GPU acceleration of Newton's method for large systems of polynomial equations in double double and quad double arithmetic

TL;DR

This paper explores GPU acceleration of Newton's method for large polynomial systems using double double and quad double arithmetic, achieving doubled problem size and accuracy without increasing computation time.

Contribution

It introduces a GPU-based approach for accelerating Newton's method with high-precision arithmetic, enabling larger and more accurate solutions efficiently.

Findings

GPU acceleration doubles the problem size solvable within the same time

High-precision arithmetic benefits from GPU parallelism in polynomial evaluation

Memory-bound and compute-bound regimes are effectively managed on GPU

Abstract

In order to compensate for the higher cost of double double and quad double arithmetic when solving large polynomial systems, we investigate the application of NVIDIA Tesla K20C general purpose graphics processing unit. The focus on this paper is on Newton's method, which requires the evaluation of the polynomials, their derivatives, and the solution of a linear system to compute the update to the current approximation for the solution.
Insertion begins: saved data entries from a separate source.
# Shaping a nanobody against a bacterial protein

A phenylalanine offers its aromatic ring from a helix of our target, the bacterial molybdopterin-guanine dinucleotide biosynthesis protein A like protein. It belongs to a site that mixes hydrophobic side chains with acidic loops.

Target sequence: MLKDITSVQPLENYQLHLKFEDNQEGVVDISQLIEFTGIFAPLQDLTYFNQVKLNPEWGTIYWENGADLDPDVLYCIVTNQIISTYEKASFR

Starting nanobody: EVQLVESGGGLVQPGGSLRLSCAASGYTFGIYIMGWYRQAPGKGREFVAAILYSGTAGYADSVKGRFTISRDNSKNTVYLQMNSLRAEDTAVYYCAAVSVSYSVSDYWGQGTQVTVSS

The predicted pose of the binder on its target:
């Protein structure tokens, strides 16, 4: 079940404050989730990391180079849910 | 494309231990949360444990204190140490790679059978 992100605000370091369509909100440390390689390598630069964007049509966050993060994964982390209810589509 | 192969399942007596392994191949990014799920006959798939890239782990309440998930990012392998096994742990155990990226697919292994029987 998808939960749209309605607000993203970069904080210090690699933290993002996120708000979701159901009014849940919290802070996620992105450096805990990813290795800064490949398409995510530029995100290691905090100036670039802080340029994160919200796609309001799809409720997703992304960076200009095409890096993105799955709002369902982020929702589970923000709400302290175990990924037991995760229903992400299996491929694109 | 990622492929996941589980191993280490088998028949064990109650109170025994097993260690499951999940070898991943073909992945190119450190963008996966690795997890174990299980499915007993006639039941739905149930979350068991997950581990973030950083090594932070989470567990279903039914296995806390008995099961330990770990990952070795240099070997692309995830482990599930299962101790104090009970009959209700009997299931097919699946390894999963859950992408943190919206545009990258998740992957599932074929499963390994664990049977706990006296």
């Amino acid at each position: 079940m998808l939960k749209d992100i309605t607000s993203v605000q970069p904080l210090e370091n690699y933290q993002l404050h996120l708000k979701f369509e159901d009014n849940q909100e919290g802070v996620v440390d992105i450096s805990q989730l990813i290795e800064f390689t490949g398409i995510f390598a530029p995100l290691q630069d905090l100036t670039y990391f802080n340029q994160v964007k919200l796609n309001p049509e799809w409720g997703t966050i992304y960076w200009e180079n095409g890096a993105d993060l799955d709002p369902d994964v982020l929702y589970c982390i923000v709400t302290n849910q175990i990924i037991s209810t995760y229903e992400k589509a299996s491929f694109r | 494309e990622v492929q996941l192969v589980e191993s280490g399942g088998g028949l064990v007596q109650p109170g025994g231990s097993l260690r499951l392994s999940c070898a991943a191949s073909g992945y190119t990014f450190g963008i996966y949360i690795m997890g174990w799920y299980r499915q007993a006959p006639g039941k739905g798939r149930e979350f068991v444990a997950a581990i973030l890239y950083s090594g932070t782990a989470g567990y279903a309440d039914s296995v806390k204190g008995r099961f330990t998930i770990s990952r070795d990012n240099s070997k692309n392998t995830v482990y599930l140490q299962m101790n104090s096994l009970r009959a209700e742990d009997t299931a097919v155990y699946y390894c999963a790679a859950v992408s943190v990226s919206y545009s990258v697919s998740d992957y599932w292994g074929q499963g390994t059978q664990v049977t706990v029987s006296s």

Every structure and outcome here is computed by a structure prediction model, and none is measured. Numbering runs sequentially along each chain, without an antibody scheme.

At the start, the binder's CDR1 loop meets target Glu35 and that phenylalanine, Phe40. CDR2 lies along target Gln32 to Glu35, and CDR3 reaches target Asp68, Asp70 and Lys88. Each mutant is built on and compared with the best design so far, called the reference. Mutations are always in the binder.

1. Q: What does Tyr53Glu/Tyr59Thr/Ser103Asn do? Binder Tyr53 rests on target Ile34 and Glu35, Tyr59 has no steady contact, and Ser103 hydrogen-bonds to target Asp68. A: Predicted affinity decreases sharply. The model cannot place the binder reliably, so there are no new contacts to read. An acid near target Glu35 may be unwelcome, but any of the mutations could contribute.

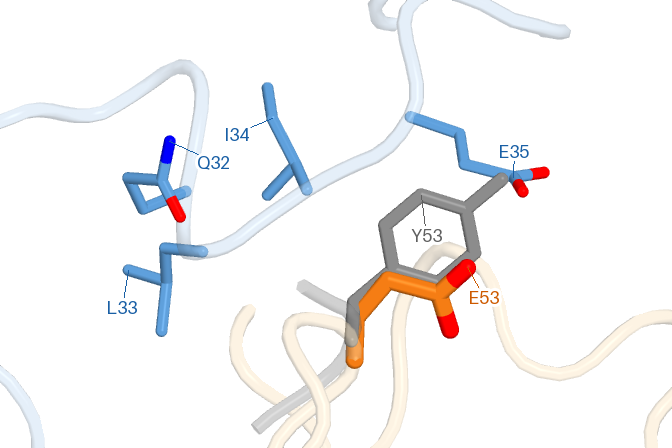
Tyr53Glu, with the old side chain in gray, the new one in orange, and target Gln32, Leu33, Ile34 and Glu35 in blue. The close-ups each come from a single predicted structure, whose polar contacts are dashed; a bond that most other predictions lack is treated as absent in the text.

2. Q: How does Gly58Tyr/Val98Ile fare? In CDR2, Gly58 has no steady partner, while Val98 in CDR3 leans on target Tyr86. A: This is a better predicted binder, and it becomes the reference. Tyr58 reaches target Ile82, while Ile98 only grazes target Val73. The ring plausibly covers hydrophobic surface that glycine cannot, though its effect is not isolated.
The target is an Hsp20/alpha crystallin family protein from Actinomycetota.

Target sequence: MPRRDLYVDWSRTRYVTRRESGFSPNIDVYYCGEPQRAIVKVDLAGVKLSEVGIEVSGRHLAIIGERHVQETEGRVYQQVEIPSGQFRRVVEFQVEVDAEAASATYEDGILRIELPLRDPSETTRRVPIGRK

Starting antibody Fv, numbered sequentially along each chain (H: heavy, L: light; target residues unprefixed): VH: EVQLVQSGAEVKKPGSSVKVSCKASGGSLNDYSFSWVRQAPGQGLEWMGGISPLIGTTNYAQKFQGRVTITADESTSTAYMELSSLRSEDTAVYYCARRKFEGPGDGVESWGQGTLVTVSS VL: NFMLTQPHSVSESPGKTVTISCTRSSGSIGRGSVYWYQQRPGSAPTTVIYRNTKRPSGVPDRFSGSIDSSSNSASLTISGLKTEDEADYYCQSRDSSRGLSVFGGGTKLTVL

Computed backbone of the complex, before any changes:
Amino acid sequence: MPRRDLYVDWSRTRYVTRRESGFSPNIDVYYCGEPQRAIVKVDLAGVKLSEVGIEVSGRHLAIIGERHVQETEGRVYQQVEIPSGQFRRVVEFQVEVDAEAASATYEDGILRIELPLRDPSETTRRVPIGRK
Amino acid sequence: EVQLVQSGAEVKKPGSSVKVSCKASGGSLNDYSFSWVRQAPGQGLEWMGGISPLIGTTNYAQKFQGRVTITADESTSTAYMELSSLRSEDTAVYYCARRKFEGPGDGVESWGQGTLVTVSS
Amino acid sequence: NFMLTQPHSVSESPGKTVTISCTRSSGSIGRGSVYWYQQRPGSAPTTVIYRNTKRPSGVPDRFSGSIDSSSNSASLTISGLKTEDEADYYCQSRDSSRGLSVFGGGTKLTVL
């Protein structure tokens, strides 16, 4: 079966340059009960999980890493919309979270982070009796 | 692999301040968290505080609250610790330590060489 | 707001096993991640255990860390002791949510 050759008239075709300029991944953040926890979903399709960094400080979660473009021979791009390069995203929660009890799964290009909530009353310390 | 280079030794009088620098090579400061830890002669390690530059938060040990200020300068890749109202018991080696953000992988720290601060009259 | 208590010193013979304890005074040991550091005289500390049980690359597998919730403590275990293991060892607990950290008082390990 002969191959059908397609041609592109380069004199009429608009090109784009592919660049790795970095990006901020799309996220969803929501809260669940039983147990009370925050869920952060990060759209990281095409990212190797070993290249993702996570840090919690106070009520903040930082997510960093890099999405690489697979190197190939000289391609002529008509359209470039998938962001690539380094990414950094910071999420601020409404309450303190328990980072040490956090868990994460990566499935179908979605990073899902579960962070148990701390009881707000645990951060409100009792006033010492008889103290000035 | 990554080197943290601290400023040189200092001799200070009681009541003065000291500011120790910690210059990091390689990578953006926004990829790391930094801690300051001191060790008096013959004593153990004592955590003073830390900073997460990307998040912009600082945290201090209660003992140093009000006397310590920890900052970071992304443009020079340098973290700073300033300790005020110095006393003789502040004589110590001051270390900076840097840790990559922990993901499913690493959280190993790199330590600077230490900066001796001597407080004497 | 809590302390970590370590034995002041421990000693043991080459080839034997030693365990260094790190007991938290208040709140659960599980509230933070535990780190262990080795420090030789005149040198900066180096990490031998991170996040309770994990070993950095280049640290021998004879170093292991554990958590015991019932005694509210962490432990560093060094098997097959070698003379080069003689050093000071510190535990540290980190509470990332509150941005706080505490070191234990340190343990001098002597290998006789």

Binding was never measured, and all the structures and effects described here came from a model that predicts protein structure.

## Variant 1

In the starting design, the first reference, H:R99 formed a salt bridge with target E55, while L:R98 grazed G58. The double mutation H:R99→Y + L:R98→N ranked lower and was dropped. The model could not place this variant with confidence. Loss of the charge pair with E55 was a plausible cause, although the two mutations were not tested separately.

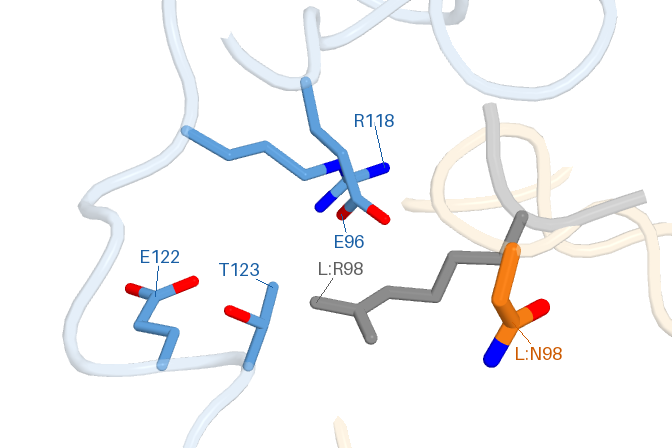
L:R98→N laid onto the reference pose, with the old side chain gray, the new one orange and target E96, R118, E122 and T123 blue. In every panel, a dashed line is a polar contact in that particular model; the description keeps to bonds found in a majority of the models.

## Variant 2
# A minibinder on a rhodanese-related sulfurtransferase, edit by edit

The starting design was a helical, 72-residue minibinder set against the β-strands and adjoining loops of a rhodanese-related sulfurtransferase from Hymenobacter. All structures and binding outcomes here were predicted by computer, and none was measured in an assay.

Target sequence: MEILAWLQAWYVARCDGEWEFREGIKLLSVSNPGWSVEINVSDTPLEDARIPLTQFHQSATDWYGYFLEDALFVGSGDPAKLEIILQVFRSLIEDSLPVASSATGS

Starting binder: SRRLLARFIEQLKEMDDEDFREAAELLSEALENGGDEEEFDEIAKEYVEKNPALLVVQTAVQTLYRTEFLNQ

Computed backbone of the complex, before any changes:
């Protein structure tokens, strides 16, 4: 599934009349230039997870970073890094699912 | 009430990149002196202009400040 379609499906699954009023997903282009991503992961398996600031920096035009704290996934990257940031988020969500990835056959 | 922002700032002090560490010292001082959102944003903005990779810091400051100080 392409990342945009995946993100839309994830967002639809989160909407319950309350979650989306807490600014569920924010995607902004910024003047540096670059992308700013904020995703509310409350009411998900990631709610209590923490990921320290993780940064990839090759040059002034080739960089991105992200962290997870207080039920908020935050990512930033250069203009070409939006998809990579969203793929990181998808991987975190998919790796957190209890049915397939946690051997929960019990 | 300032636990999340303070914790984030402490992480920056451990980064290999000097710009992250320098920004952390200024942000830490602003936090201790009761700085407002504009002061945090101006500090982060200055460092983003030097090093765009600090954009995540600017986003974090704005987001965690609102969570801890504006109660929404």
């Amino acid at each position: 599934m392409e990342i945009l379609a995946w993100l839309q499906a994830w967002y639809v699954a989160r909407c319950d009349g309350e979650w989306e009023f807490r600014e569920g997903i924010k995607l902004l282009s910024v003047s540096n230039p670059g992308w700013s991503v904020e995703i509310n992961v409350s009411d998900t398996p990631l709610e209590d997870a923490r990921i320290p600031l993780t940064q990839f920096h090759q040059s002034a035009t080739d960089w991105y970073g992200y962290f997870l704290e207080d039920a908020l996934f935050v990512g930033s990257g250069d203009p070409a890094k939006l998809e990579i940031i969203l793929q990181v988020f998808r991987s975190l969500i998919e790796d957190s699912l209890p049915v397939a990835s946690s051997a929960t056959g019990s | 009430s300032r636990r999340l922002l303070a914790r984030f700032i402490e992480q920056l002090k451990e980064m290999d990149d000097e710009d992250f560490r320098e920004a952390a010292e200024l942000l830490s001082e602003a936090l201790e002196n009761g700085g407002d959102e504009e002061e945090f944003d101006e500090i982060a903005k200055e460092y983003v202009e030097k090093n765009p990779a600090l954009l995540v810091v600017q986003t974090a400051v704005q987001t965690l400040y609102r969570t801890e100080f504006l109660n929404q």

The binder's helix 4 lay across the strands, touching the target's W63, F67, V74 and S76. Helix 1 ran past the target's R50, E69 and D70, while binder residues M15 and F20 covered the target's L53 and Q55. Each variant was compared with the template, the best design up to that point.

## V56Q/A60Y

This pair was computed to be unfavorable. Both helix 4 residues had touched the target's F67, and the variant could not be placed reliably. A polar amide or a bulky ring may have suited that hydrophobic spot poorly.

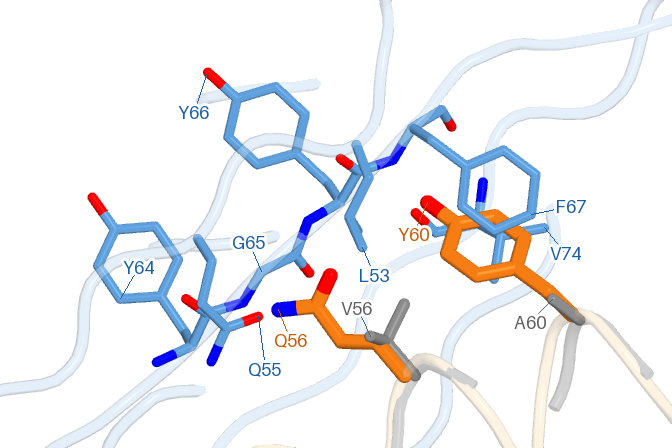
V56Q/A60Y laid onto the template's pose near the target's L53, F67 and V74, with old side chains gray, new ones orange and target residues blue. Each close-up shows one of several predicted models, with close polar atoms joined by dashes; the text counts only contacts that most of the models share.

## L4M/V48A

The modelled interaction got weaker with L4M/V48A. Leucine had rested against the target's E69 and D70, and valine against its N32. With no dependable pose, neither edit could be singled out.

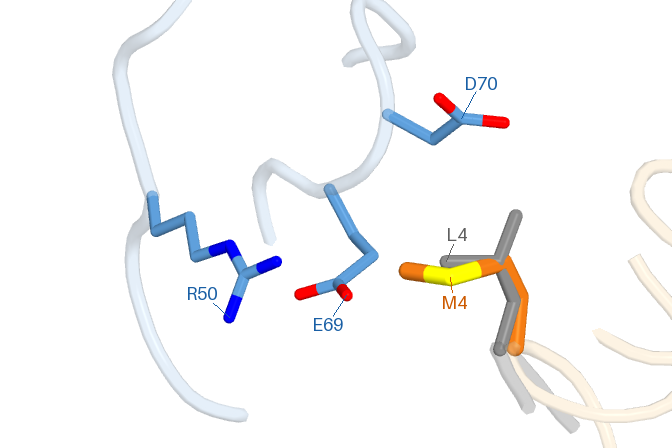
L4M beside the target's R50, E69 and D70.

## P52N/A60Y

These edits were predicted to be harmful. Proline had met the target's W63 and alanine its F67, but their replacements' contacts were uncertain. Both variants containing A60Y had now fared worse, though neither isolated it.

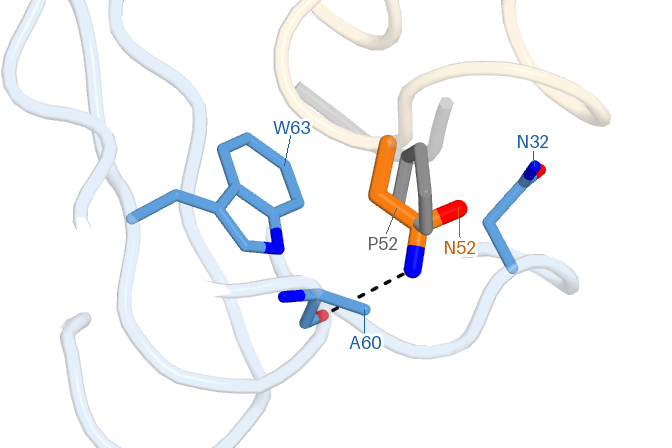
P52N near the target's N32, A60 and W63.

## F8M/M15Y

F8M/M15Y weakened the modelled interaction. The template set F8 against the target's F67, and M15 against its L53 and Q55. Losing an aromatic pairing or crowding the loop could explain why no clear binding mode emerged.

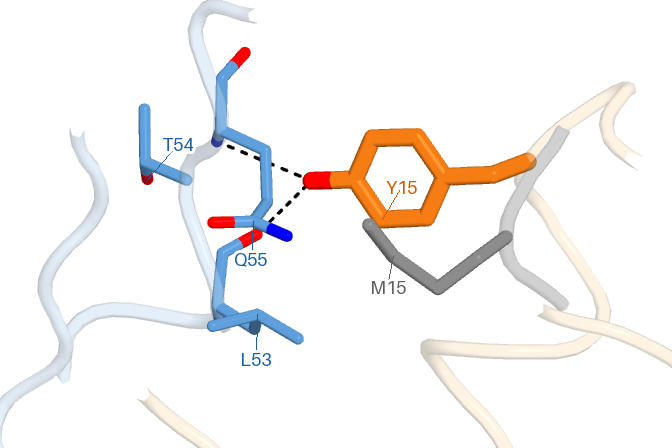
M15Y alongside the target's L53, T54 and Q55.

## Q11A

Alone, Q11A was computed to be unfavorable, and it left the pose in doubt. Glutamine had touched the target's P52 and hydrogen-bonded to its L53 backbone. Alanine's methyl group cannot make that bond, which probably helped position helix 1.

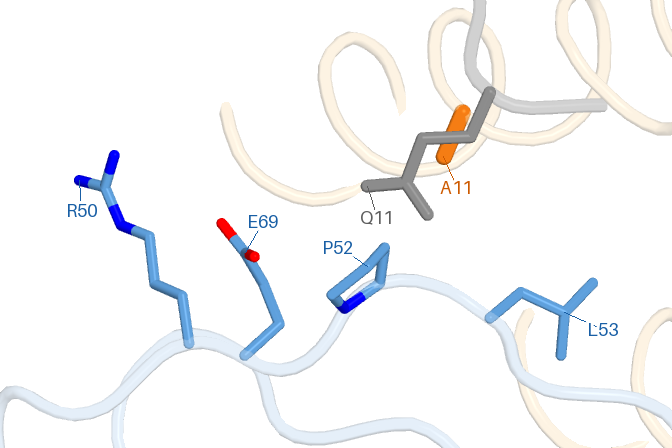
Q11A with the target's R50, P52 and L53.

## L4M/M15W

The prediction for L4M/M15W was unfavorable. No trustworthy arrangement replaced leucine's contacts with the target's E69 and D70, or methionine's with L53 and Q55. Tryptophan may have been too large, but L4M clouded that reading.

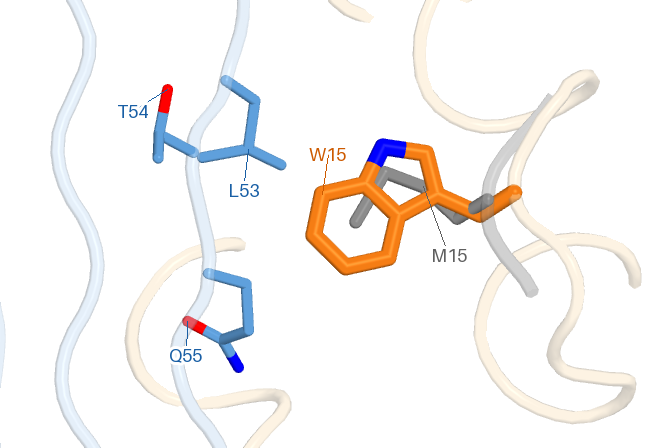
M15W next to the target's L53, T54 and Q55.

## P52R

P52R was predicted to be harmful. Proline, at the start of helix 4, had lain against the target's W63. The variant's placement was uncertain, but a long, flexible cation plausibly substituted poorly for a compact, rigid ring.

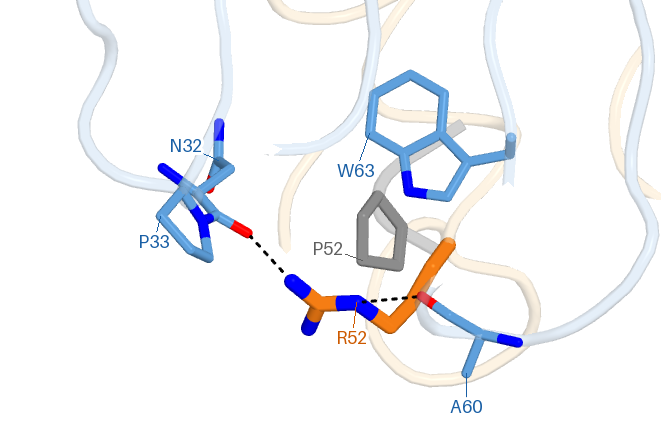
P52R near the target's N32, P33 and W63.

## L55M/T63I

The reverse mode of algorithmic differentiation for a product of variables is rewritten in a binary tree fashion so all threads in a block can collaborate in the computation. For double arithmetic, the evaluation and differentiation problem is memory bound, whereas for complex quad double arithmetic the problem is compute bound. With acceleration we can double the dimension and get results that are twice as accurate in about the same time.